Household cleaning product

Scouring powder is a household cleaning product consisting of an abrasive powder mixed with a dry soap or detergent, soda, and possibly dry bleach.

Scouring powder is used to clean encrusted deposits on hard surfaces such as ceramic tiles, pots and pans, baking trays, grill, porcelain sinks, bathtubs, toilet bowls and other bathroom fixtures. It is meant to be rubbed over the surface with a little water. The abrasive removes the dirt by mechanical action, and is eventually washed away, together with the powder, by rinsing with water.
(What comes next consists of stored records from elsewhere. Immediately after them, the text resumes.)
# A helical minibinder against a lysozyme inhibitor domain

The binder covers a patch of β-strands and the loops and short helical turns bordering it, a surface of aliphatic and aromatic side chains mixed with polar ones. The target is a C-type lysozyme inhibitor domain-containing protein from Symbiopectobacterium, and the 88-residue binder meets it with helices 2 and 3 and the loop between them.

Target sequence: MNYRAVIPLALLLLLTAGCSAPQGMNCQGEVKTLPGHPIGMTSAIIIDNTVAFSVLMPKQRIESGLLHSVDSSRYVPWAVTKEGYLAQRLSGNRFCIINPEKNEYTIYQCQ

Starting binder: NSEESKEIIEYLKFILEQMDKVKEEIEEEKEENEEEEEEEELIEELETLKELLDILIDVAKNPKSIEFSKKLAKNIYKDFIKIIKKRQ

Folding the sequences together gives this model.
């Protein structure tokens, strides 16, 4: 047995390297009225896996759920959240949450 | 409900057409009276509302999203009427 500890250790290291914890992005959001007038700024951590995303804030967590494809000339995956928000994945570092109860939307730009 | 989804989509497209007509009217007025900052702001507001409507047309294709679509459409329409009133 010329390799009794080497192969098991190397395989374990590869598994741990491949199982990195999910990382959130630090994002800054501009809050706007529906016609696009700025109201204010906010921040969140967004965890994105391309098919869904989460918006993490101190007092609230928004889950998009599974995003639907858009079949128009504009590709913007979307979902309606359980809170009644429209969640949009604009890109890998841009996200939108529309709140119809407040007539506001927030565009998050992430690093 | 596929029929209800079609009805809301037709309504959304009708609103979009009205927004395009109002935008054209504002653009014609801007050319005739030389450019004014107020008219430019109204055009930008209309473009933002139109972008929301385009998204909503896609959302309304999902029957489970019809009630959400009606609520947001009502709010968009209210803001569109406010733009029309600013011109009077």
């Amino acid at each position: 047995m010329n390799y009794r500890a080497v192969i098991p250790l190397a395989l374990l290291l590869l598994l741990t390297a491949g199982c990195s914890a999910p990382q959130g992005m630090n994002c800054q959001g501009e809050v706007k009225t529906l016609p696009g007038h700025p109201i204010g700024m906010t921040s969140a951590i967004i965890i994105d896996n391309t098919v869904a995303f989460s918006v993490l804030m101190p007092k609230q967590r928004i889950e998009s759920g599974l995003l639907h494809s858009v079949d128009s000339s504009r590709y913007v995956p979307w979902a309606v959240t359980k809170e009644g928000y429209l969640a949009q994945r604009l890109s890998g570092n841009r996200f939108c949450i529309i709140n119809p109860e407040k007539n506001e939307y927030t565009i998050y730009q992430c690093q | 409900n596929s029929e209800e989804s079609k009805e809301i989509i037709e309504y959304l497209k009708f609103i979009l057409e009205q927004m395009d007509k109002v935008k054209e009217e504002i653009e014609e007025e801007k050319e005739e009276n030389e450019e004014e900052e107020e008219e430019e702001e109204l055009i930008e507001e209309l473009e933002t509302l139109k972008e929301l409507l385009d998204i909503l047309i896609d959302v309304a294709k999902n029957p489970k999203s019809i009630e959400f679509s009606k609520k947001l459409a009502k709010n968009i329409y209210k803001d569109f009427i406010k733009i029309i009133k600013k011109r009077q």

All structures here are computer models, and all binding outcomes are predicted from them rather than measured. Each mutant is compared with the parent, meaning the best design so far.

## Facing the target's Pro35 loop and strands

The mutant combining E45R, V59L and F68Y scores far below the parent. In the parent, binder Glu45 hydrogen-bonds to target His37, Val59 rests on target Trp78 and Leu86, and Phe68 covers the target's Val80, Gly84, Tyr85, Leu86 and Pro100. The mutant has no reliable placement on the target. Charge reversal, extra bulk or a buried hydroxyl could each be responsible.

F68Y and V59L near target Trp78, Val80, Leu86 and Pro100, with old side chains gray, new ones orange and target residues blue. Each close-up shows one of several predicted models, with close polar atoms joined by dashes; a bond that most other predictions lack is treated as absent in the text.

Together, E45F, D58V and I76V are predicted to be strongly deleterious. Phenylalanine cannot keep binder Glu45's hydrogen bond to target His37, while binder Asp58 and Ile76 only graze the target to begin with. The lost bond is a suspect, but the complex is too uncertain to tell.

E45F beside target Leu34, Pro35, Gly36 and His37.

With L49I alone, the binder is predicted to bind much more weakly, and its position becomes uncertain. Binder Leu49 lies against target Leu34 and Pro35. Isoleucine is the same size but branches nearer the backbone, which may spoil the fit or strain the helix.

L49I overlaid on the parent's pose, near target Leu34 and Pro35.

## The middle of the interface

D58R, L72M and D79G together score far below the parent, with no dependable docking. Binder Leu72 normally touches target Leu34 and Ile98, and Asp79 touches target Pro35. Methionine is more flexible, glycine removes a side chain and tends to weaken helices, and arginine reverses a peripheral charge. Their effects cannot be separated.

Scouring powders are similar to scouring soaps and scouring creams in general composition and mode of action, but differ somewhat in the form (dry powder, instead of a bar or paste) and in the primary intended applications. Scouring powders compete in their intended uses with scouring pads and steel wool.

==Composition==
A typical scouring powder consists of an insoluble abrasive powder (about 80%), a soluble base (18%) and a detergent (2%). It may also include perfume and/or a dry bleaching agent.

The abrasive can be silica (quartz, SiO_{2}), feldspar (such as orthoclase), pumice, kaolinite, soapstone, talc, calcium carbonate (limestone, chalk), calcite, etc.. The particles should have reasonably uniform size, less than 50 μm in diameter. Hard abrasives like silica and pumice can remove tougher stains but may also scratch glass, metal, and glazed ceramics.

The soluble base is meant to break down fatty substances by saponification; it may be sodium carbonate (lye, washing soda, Na_{2}CO_{3}).

The detergent is usually an anionic surfactant. Its role is to help remove greasy material (such as grease) as an emulsion, and to keep the removed stain particles suspended in the abrasive paste.

The dry bleach is usually a product that releases chlorine (more precisely hypochlorite, the classical household bleaching agent), such as trichloroisocyanuric acid.

The Bar Keepers Friend scouring powder has oxalic acid instead of the base, which makes it effective against rust stains rather than grease and other organic dirt.

==History==
Abrasive powders have been used to wash off grease and other hard stains since antiquity. Bathing in ancient Greece and Rome started with rubbing the body with fine sand mixed with oil or other substances, and then scraping it off with a special curved spatula, a strigil.

The plants in the genus Equisetum ("horsetails") are also called "scouring rushes" because their microscopic silica scales (phitoliths).

An early industrialized scouring powder was Bon Ami, launched in 1886 by the J.T. Robertson Soap Company as a gentler alternative to quartz-based scouring powders then available on store shelves.

Another early commercial brand was Vim (1904), one of the first products created by William Lever. The abrasive was obtained from sandstone mined at the Cambrian Quarry at Gwernymynydd between 1905 and about 1950. The brand is still marketed in some countries, but Unilever has been replacing it with Jif and then Cif.

Scouring powders have been marketed with many other companies and brand names, such as Ajax, Bon Ami, Radium, Comet, Sano, and Zud.